WisdomTree, Inc. (NYSE:WT) shareholders have seen the share price descend 10% over the month. But that doesn’t change the fact that shareholders have received really good returns over the last five years. We think most investors would be happy with the 131% return, over that period. We think it’s more important to dwell on the long term returns than the short term returns. Only time will tell if there is still too much optimism currently reflected in the share price.

So let’s assess the underlying fundamentals over the last 5 years and see if they’ve moved in lock-step with shareholder returns.

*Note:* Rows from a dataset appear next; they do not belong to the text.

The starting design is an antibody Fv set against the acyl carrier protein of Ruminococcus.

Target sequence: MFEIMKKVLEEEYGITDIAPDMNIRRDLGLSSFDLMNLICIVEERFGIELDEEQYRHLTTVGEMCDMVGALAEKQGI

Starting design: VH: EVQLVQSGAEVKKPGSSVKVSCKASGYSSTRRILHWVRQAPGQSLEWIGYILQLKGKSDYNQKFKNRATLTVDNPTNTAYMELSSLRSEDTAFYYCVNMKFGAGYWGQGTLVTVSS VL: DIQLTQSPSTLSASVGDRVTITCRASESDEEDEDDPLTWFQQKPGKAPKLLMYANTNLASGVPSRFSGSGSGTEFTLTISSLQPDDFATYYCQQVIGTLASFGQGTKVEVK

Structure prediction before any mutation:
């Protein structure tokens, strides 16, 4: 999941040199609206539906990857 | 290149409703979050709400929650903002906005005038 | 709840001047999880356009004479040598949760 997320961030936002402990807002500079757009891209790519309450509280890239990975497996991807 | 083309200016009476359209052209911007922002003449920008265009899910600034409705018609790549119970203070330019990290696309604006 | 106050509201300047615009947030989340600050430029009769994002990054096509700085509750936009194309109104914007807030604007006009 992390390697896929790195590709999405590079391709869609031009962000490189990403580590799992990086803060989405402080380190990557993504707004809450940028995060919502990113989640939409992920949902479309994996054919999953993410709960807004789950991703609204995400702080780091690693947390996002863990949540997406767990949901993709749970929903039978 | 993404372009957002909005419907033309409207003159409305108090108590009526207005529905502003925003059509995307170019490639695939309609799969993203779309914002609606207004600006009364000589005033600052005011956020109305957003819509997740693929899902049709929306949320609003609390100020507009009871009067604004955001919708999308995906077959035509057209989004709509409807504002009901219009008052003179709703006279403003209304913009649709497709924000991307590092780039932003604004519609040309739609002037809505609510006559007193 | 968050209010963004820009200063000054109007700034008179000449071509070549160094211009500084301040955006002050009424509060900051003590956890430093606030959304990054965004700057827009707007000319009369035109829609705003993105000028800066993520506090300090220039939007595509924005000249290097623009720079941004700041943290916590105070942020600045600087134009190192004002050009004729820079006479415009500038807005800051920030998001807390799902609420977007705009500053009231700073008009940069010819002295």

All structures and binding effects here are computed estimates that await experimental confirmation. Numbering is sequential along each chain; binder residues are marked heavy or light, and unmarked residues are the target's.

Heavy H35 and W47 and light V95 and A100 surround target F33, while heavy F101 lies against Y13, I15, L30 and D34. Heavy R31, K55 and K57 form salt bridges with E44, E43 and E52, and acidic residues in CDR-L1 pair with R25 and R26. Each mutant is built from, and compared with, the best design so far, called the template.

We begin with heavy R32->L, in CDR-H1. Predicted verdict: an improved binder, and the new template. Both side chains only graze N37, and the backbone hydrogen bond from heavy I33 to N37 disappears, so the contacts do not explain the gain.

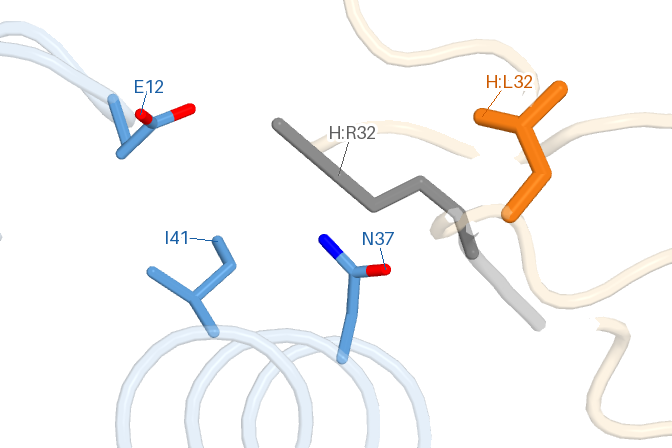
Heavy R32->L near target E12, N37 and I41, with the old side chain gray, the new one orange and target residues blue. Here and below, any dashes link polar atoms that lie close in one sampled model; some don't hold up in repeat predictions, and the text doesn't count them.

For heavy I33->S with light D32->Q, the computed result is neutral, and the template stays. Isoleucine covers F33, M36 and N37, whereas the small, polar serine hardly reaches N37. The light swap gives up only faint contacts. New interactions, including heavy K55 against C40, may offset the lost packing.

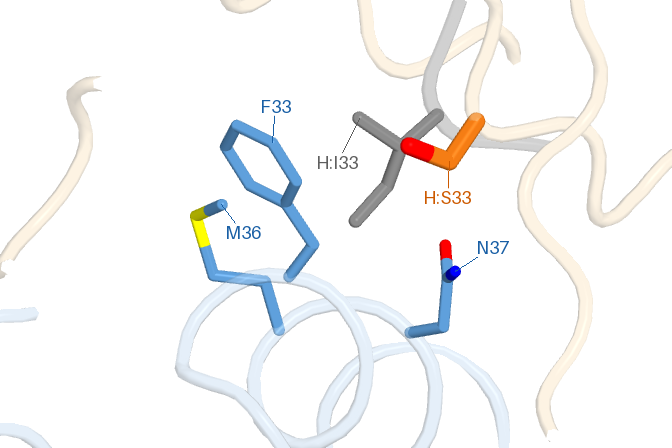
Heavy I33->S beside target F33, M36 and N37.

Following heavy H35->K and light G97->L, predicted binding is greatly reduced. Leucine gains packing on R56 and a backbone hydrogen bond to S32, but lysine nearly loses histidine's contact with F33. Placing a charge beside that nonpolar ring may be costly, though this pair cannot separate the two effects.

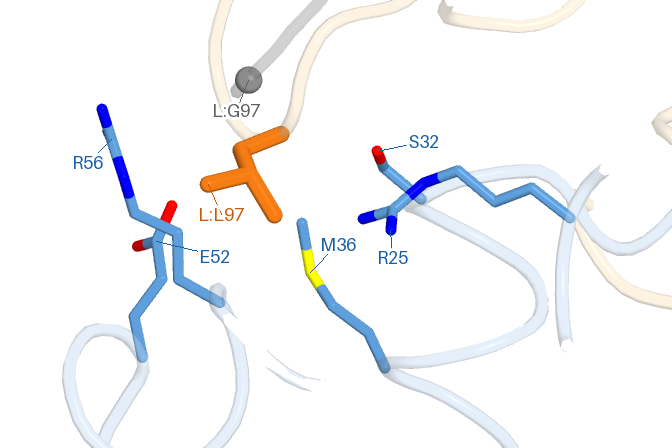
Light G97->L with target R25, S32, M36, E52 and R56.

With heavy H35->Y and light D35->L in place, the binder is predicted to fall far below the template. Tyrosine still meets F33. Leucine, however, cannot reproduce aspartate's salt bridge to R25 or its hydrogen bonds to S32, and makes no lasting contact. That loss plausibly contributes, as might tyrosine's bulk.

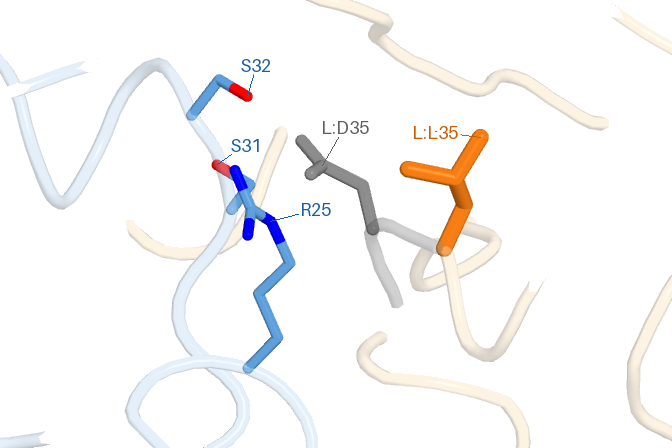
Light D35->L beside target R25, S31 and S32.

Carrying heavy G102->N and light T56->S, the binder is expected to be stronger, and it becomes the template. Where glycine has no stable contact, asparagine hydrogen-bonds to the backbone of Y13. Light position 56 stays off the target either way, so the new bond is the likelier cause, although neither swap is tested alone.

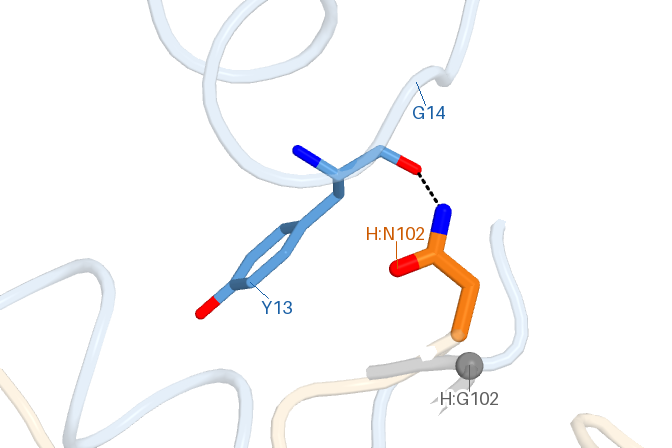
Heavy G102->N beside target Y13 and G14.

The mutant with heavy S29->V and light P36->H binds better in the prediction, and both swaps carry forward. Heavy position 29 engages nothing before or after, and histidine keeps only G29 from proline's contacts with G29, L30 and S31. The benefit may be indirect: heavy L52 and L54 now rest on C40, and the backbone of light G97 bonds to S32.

Check out our latest analysis for WisdomTree

In his essay The Superinvestors of Graham-and-Doddsville Warren Buffett described how share prices do not always rationally reflect the value of a business. One flawed but reasonable way to assess how sentiment around a company has changed is to compare the earnings per share (EPS) with the share price.

During five years of share price growth, WisdomTree achieved compound earnings per share (EPS) growth of 77% per year. This EPS growth is higher than the 18% average annual increase in the share price. So one could conclude that the broader market has become more cautious towards the stock.

The company’s earnings per share (over time) is depicted in the image below (click to see the exact numbers).

earnings-per-share-growth
NYSE:WT Earnings Per Share Growth December 28th 2024

It’s probably worth noting we’ve seen significant insider buying in the last quarter, which we consider a positive. On the other hand, we think the revenue and earnings trends are much more meaningful measures of the business. Before buying or selling a stock, we always recommend a close examination of historic growth trends, available here..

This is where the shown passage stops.